Quitting Your Job? Don’t Let It Damage Your Retirement
Approximately half of all workers are actively searching for a new job or keeping an eye out for opportunities, according to a Gallup survey. Many of them are seeking better pay and more flexible work opportunities, but those aren’t the only factors you should keep in mind when evaluating a job offer. You also need to think about how your job change could affect your plans for retirement.
What retirement benefits does your new job offer?
Salary affects how much you can afford to put toward retirement each month, but it’s not the only thing to base your decision on.
Inquire about the retirement accounts available to workers and whether you’re able to contribute right away. If there’s a waiting period, make sure you have a backup plan for your retirement savings. An IRA is a great option if you don’t have access to a workplace retirement plan.
If your new employer offers both tax-deferred and Roth accounts, decide how much you’d like to contribute to each. Tax-deferred accounts are usually better for workers who believe they’re in a higher tax bracket now than they’ll be in during retirement. Roth accounts are wiser for those who think they’re in the same or a lower tax bracket now than they’ll be in during retirement.
You should also inquire about whether the new company offers a matching retirement contribution. Compare this to the match you get at your current job, if any, to decide whether you need to increase your personal contributions or whether you can afford to decrease them.
Note the maximum you’re allowed to contribute to your retirement account, too, so you don’t run into trouble with the IRS. For 401(k)s, you may contribute up to $19,500 in 2021 if you’re under 50 and $26,000 if you’re 50 or older. The government adjusts these limits periodically, so you should check this every year.
Finally, look for less-obvious perks that could help your retirement readiness. If your new employer offers health insurance and you’re used to paying this out of pocket, you might be able to put that extra money toward retirement savings instead. Or if your company will pay for you to pursue additional education, you may be able to turn that into a better job with an even higher salary down the road.
Weigh all of these benefits when evaluating the new job offer and compare how it stacks up to your current job. If you’ll need to make some adjustments to your retirement strategy, start planning for this right away so you can keep yourself on track.
Will leaving your current job cost you?
In addition to weighing your new job’s benefits, you also have to consider the costs of leaving your current job. If you took a 401(k) loan and you haven’t paid it back yet, you could owe the full balance when you quit. If you can’t pay it back, the government will tax the outstanding balance as a distribution.
You could also lose some of your 401(k) match if you leave your job before you’re fully vested in the plan. Each company has its own formula that determines when your 401(k) match actually becomes yours. For a few employers, that’s right away. For others, you have to wait until you’ve worked at the company for a certain number of years. And still others release your funds gradually to you over time. Talk to your plan administrator to learn more about your vesting schedule.
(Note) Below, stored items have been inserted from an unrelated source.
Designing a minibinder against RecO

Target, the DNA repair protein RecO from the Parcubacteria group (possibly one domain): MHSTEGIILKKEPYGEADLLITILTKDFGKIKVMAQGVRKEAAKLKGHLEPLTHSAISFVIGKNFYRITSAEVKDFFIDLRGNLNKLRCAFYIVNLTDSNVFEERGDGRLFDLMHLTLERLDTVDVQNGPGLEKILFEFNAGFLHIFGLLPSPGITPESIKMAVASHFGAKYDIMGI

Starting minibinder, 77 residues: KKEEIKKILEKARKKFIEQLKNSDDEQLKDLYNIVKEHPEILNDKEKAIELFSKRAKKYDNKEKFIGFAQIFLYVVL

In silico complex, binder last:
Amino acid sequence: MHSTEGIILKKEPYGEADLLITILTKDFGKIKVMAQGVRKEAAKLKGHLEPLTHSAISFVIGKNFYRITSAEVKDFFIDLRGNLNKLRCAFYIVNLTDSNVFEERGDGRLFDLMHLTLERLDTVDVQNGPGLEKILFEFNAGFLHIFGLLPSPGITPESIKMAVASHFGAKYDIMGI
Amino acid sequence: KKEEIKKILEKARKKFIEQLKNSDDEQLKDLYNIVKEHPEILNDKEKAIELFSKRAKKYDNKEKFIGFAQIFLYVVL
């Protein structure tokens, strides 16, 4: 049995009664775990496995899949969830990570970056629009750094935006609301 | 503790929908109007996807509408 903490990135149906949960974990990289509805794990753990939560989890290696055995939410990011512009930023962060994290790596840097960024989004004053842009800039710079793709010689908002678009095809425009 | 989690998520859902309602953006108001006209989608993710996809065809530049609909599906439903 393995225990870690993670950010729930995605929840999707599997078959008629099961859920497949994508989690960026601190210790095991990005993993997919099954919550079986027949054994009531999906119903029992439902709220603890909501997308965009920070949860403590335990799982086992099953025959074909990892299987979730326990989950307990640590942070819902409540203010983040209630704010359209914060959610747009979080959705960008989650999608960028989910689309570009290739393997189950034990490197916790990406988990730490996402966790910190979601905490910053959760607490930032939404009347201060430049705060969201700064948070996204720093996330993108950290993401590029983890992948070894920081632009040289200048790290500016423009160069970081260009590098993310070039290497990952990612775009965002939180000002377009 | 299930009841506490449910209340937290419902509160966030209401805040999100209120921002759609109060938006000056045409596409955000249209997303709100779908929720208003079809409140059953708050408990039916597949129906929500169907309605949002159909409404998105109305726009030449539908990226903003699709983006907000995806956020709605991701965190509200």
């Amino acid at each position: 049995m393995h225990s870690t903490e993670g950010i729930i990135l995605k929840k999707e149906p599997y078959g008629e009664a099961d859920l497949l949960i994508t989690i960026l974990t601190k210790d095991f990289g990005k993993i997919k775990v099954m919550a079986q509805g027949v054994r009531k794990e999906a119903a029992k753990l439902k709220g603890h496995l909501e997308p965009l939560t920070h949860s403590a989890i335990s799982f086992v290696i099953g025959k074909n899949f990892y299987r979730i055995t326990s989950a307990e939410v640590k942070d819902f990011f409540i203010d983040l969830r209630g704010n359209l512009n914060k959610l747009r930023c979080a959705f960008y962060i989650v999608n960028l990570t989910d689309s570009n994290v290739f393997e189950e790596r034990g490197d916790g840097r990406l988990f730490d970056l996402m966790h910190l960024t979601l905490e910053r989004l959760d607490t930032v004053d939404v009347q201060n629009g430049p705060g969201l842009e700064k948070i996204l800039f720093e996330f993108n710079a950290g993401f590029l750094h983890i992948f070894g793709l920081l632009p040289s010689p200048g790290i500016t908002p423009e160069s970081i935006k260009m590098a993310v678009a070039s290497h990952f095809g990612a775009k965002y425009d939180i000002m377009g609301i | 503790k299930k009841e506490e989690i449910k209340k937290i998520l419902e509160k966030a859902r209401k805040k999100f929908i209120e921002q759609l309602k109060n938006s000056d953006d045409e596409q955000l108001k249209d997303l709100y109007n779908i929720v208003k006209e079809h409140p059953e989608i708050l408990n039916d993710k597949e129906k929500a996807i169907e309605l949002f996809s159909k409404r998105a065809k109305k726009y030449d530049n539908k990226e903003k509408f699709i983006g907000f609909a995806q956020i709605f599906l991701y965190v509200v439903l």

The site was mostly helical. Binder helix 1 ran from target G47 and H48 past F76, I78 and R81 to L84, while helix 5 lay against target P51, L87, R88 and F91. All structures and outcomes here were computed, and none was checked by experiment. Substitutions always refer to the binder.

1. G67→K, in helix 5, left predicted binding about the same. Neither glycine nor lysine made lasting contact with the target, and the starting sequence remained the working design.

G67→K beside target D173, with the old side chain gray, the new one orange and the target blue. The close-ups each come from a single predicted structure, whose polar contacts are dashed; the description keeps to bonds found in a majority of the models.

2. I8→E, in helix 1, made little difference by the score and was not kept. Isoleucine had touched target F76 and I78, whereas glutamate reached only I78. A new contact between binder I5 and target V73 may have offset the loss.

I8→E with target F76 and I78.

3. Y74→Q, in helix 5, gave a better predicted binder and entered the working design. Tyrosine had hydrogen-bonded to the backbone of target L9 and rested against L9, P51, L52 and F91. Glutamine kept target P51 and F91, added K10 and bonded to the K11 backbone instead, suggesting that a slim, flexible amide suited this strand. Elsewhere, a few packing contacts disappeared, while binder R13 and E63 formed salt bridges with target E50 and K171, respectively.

If you’re not fully vested yet or you have an outstanding loan, you must weigh the consequences of leaving your job now against the benefits the new job offers. You may be better off remaining with your current job a little longer and then seeking new opportunities.
What about your old retirement account?
Before you formally accept your new job offer, it’s a good idea to make a plan for the savings in your current workplace retirement account. Leaving it where it is is one option, but it’s not the best choice for most people. It’s more difficult to manage your retirement savings when it’s spread across many different accounts, and you may have more investment options if you move the money elsewhere.
You could roll the money over to an IRA or possibly into your new retirement account, if your new employer permits it. If you choose to move your money, you must decide between a direct and an indirect rollover.
Direct rollovers are where you tell your current plan administrator where you’d like the money sent to and the administrator deposits it into your new account without you ever touching the funds. This is the best way to do it. An indirect rollover is where your plan administrator cuts you a check for the balance for you to deposit in your new account. However, if you fail to do this within 60 days, the government considers your withdrawal a distribution and taxes it accordingly.
Switching careers could be a smart decision for your retirement, but you have to consider all of the above factors before you make that call. If you decide to go ahead with it, make sure you look at your whole retirement plan again to determine if you have to make any changes to your savings plan to retire when you’d like to.